Technology has had a significant impact on the capital markets. The biggest impact has been in the area of cost reduction for trading securities. Those firms and exchanges that are at the front of the technology curve are creating tremendous competitive cost pressures on those firms and exchanges that cannot compete on a cost basis. This has caused consolidations among markets and among brokerage firms. Advances in computer technology have helped create electronic markets. These markets enable institutions to trade over the Internet at much lower costs than they would have been able to trade on the New York Stock Exchange. These cost pressures have caused exchanges such as the New York Stock Exchange and NASDAQ to become publicly-traded for-profit companies (Palmer, B., June 21, 2020, Can I Invest in the Nasdaq or NYSE?, Investopedia). This restructuring of the markets will have ramifications on the capital markets for years to come.
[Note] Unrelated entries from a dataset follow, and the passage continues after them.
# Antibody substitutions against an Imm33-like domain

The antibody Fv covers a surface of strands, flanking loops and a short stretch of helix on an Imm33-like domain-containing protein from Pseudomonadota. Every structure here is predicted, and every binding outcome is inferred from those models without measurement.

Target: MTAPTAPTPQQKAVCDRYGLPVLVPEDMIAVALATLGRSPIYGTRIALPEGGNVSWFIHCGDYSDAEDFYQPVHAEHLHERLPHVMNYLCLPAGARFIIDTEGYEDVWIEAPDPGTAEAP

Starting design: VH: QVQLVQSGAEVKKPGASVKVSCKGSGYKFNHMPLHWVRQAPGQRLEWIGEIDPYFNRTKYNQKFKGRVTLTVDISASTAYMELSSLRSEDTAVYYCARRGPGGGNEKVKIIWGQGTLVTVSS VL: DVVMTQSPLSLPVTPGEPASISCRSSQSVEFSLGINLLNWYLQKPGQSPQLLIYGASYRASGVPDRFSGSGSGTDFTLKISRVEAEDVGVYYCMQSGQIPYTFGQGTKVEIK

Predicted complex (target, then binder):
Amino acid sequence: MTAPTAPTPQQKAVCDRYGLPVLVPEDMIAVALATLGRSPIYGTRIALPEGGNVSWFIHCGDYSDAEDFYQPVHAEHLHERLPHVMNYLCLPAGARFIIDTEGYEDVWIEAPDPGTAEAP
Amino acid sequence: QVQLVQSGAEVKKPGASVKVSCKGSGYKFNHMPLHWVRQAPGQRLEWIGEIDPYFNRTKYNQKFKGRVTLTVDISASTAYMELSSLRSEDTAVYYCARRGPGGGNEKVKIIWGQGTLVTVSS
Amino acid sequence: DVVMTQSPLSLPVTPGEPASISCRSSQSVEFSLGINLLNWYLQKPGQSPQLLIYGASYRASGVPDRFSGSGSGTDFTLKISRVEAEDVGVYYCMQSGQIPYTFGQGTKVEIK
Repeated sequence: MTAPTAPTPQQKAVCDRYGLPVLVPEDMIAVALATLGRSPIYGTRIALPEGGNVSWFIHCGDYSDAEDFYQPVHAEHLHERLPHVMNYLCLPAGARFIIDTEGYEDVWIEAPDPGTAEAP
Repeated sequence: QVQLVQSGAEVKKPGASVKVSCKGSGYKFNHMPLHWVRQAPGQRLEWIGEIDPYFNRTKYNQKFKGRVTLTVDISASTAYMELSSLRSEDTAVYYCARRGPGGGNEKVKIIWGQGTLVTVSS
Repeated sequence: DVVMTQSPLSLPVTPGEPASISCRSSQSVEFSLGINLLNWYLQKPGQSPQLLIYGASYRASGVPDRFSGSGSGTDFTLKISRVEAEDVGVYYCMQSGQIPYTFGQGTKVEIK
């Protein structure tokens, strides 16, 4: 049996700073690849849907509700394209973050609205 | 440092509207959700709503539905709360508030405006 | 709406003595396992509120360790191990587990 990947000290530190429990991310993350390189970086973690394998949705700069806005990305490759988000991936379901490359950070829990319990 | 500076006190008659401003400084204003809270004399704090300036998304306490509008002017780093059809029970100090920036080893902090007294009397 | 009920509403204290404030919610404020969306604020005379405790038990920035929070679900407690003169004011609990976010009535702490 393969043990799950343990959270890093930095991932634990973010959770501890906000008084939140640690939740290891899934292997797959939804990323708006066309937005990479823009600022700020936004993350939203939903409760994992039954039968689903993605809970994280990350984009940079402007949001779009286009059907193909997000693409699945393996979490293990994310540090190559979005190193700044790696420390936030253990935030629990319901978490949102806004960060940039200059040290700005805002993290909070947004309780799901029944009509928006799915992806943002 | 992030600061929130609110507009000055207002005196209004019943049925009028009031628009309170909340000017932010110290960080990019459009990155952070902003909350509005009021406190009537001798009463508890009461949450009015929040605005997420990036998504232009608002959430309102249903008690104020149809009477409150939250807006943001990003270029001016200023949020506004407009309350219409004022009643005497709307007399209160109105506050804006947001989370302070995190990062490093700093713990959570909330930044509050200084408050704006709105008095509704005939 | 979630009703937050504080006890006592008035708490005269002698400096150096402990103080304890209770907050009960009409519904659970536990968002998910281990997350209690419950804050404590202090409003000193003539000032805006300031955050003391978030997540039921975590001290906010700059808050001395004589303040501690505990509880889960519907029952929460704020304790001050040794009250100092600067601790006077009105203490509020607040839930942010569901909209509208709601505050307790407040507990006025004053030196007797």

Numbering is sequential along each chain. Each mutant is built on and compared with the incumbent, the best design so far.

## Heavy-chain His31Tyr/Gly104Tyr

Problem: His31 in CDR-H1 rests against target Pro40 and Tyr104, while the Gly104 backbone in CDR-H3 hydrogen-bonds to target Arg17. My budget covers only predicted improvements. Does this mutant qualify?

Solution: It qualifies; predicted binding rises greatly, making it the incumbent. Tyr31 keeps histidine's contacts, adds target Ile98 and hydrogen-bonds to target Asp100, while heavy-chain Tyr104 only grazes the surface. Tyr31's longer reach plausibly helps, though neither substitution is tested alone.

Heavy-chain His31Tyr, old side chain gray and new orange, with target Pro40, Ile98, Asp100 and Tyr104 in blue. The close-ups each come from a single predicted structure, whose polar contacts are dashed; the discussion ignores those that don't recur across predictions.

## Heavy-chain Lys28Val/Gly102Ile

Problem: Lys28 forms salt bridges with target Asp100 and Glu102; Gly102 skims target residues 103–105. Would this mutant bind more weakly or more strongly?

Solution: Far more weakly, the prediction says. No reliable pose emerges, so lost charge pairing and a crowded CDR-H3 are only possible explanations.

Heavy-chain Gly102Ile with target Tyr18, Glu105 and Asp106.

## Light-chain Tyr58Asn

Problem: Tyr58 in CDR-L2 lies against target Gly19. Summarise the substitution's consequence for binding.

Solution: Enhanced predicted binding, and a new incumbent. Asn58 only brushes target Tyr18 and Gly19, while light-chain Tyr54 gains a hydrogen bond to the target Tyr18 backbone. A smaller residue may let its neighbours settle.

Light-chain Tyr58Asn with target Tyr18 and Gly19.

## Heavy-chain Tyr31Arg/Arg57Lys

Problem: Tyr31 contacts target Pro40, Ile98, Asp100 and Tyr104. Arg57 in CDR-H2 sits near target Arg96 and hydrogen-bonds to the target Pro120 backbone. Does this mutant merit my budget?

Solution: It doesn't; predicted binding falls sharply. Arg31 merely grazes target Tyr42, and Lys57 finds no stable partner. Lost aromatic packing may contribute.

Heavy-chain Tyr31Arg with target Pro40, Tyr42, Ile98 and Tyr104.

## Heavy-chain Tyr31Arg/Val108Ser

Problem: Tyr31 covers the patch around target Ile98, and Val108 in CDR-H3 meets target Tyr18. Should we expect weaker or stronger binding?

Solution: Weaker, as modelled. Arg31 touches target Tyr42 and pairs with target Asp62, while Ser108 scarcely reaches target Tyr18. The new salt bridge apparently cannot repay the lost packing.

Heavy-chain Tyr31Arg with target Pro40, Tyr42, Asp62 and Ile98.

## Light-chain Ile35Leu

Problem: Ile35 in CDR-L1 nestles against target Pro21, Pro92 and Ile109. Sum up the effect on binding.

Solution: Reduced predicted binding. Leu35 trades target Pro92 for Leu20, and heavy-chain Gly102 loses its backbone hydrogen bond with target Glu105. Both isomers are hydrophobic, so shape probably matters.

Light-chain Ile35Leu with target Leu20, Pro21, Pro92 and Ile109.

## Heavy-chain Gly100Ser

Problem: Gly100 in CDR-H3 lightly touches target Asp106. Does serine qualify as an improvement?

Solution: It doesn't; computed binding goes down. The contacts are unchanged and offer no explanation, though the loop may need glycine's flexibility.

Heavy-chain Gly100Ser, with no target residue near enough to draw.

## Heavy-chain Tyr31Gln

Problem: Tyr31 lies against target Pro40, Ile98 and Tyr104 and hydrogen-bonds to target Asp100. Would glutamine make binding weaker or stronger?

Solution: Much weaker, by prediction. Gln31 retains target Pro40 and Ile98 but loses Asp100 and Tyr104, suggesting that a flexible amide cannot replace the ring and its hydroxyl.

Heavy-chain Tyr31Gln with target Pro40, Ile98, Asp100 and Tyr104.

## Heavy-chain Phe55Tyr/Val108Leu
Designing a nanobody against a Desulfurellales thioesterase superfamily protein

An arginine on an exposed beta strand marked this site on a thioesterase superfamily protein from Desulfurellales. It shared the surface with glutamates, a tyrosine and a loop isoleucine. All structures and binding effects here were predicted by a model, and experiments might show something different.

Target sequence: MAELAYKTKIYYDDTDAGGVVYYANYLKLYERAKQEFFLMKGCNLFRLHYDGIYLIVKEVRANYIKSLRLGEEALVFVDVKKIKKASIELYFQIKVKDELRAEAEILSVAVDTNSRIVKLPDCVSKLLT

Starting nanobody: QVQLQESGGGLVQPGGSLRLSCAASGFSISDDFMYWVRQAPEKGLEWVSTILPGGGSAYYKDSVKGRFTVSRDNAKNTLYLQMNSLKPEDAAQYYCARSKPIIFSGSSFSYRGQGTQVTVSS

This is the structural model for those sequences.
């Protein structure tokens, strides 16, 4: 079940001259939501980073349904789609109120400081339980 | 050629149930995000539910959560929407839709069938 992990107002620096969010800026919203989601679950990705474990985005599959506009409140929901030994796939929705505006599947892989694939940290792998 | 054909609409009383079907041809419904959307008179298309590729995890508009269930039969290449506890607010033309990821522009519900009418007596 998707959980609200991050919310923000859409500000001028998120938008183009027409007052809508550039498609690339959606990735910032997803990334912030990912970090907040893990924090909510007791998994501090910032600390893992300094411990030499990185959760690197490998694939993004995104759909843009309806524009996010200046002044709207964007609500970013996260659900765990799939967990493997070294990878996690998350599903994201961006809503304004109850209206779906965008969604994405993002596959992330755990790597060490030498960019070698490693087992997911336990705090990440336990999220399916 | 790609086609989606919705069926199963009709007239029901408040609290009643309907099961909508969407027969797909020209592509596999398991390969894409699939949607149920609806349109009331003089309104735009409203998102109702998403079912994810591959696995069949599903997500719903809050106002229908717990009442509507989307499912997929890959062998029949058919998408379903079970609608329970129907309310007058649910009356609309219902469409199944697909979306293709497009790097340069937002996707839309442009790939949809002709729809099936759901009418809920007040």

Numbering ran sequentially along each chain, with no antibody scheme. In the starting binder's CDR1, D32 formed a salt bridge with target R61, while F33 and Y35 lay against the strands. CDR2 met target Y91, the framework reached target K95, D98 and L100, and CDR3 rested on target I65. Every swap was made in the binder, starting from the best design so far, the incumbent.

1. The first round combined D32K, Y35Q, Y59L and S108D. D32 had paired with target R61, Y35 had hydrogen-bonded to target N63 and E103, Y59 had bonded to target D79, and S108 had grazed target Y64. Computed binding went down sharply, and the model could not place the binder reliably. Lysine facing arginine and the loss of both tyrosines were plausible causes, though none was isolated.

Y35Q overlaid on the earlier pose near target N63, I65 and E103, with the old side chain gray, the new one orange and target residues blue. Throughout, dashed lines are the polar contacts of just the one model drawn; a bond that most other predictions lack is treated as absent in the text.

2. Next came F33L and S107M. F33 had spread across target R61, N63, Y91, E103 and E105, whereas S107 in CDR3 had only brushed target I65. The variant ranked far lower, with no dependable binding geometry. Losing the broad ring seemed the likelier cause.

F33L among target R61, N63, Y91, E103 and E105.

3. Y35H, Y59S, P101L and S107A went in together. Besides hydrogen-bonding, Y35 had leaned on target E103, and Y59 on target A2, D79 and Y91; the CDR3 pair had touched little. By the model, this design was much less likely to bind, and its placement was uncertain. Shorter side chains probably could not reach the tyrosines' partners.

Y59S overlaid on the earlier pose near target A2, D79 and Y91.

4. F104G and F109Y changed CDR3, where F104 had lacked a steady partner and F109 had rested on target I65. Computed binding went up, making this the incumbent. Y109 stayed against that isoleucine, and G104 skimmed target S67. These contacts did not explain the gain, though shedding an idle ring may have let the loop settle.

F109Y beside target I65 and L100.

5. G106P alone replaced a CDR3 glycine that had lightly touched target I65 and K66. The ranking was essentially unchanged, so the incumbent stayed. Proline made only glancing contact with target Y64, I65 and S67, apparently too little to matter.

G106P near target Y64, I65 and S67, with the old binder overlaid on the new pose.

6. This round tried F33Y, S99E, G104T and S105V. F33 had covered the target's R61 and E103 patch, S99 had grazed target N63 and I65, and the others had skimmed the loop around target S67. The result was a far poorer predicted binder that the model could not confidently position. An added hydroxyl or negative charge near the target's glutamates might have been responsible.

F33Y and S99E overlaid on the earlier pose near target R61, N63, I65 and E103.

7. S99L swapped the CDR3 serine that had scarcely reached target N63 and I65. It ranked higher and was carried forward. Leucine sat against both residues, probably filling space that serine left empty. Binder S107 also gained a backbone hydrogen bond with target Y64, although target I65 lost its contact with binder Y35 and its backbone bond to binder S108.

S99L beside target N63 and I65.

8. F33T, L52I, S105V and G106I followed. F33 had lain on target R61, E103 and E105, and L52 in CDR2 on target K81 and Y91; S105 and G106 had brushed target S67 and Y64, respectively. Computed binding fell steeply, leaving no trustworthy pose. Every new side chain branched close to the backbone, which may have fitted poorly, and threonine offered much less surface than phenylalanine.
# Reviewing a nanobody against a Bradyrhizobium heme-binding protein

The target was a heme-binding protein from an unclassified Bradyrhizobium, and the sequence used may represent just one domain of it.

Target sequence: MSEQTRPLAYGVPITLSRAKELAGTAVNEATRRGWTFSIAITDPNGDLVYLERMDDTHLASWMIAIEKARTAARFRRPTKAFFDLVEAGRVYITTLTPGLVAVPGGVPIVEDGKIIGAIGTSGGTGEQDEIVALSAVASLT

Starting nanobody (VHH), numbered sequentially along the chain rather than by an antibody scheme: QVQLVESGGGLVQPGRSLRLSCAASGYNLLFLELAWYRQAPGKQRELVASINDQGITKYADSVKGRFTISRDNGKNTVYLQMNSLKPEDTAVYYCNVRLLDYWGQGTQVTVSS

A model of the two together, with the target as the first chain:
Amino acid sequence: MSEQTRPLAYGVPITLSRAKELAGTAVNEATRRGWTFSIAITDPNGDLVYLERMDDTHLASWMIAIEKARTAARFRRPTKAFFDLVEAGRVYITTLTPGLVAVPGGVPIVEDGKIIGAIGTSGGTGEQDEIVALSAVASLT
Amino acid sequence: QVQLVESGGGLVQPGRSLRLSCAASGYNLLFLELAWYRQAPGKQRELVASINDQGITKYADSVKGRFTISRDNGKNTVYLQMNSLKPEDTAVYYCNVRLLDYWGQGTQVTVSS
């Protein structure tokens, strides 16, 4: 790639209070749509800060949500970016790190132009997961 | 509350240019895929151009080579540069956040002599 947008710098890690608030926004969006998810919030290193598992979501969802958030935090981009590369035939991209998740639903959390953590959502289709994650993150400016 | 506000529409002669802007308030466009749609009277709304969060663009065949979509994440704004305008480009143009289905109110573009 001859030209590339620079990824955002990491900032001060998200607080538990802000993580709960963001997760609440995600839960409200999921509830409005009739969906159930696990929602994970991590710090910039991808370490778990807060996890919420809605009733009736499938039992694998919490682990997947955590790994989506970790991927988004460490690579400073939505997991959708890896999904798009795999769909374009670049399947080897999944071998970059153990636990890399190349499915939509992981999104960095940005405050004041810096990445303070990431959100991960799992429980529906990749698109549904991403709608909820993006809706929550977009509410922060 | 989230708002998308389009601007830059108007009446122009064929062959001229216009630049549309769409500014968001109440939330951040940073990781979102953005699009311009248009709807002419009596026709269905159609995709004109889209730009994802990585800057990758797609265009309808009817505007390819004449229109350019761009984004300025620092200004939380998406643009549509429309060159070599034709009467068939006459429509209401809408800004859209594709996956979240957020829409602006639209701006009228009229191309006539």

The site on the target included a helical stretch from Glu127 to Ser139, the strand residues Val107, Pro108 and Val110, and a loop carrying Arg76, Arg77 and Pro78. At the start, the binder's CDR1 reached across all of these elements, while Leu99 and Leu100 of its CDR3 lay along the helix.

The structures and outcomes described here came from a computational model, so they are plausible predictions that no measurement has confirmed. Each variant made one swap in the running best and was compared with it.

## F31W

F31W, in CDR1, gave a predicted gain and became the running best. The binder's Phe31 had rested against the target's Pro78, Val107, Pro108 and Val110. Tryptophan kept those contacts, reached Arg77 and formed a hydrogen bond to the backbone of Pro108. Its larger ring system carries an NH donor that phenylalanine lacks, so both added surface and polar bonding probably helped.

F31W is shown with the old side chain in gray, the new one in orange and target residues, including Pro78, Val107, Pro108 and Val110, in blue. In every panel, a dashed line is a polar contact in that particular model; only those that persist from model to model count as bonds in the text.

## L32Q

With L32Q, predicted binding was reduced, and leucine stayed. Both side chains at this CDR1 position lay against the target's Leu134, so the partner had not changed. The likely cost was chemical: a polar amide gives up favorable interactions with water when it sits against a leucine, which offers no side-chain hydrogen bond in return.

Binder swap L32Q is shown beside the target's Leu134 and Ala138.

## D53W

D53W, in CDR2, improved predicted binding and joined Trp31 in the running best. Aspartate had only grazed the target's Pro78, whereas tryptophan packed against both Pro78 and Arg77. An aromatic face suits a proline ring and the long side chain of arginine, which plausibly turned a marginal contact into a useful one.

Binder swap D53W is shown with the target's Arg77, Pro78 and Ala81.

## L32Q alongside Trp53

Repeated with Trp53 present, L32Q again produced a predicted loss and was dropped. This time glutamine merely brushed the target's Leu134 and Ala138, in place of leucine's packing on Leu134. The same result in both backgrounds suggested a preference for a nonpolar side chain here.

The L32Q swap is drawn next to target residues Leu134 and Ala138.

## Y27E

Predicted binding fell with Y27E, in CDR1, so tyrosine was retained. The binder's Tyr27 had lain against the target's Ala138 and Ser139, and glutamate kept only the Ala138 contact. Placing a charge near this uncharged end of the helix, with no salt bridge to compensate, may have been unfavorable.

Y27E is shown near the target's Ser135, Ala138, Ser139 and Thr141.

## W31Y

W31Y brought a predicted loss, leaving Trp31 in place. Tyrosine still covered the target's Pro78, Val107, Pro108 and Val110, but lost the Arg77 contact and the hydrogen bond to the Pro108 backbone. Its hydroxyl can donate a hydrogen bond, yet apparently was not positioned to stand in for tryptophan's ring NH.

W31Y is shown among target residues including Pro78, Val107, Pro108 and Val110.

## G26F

Another area where the Internet has played its role is in the area of retail stock trading. Firms like Charles Schwab, E-Trade, Ameritrade, and other discount brokerage firms allow customers to trade using the Internet and have created a competitive problem for full-service brokers such as Merrill Lynch and Solomon Smith Barney. These discount firms have forced the full-service retail brokers to offer Internet trading to their customers, even though Internet trading is not as profitable for them as trading through their brokers.


The trend is to a lower-cost environment for the customers and a profit squeeze on markets and brokers. These issues and others will be developed more fully in the capital market section of this analysis. 

Next Post: "Financial Analysis and Planning: Review of Accounting"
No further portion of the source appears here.